PROBLEM TO SOLVE - Pull out every line below that holds the word "Amino".

Start of RECORDS FOR THIS EXERCISE

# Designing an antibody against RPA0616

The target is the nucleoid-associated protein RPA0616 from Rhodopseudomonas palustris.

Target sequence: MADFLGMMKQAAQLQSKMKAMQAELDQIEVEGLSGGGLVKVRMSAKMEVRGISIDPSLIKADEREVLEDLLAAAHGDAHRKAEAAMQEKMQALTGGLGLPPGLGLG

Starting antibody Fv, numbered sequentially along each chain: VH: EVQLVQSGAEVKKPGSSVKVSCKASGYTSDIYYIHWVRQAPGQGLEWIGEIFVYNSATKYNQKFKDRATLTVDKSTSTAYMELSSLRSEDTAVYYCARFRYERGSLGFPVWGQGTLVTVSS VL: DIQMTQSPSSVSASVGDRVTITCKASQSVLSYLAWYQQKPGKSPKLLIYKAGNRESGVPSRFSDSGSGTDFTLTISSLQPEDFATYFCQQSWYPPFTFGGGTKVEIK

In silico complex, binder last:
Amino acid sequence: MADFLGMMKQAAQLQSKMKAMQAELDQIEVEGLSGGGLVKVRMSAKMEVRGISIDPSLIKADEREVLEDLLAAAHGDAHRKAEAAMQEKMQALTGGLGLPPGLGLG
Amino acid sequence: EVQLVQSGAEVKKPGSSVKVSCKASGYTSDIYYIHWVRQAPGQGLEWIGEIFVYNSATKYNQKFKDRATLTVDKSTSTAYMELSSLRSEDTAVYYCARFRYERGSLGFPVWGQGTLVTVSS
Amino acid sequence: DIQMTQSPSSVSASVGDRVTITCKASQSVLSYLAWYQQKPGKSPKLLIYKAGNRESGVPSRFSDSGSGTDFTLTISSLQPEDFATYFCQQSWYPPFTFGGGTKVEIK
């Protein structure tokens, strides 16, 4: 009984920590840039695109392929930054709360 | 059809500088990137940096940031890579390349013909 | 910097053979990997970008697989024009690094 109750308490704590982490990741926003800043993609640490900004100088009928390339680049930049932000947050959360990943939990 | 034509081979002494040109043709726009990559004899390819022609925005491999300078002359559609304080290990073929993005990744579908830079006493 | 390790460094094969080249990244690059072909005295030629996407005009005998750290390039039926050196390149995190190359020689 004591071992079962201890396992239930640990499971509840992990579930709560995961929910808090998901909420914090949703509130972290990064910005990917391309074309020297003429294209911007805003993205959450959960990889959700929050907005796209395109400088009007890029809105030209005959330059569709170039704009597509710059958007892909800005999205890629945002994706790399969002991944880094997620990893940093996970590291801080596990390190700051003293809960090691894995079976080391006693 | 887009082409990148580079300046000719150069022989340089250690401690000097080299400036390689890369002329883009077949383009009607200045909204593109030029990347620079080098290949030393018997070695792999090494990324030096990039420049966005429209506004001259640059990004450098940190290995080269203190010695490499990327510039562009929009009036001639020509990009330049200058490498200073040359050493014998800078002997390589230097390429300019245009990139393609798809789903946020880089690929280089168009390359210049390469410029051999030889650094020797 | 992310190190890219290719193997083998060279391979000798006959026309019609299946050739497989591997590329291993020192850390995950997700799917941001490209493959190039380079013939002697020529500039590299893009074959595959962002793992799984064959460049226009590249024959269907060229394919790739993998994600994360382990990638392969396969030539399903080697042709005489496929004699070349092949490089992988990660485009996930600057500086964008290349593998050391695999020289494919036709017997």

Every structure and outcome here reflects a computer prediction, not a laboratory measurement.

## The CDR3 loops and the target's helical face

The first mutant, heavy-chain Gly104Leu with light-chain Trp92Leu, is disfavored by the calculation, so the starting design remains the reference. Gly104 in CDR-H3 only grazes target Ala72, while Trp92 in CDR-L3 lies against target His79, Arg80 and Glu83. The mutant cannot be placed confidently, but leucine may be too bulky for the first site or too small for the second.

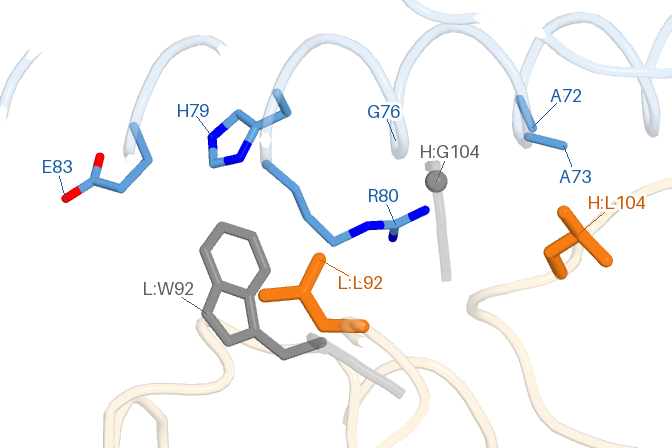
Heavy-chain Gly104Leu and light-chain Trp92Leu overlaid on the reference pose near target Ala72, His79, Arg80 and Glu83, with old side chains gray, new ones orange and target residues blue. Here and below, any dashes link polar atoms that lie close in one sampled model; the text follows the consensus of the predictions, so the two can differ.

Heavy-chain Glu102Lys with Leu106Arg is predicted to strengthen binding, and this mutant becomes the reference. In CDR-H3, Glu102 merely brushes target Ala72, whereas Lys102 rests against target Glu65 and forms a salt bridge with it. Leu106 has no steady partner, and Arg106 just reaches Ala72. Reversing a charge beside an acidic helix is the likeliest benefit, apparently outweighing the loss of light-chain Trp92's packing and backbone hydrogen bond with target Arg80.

End of RECORDS FOR THIS EXERCISE

REPLY TO THE TASK -
Amino acid sequence: MADFLGMMKQAAQLQSKMKAMQAELDQIEVEGLSGGGLVKVRMSAKMEVRGISIDPSLIKADEREVLEDLLAAAHGDAHRKAEAAMQEKMQALTGGLGLPPGLGLG
Amino acid sequence: EVQLVQSGAEVKKPGSSVKVSCKASGYTSDIYYIHWVRQAPGQGLEWIGEIFVYNSATKYNQKFKDRATLTVDKSTSTAYMELSSLRSEDTAVYYCARFRYERGSLGFPVWGQGTLVTVSS
Amino acid sequence: DIQMTQSPSSVSASVGDRVTITCKASQSVLSYLAWYQQKPGKSPKLLIYKAGNRESGVPSRFSDSGSGTDFTLTISSLQPEDFATYFCQQSWYPPFTFGGGTKVEIK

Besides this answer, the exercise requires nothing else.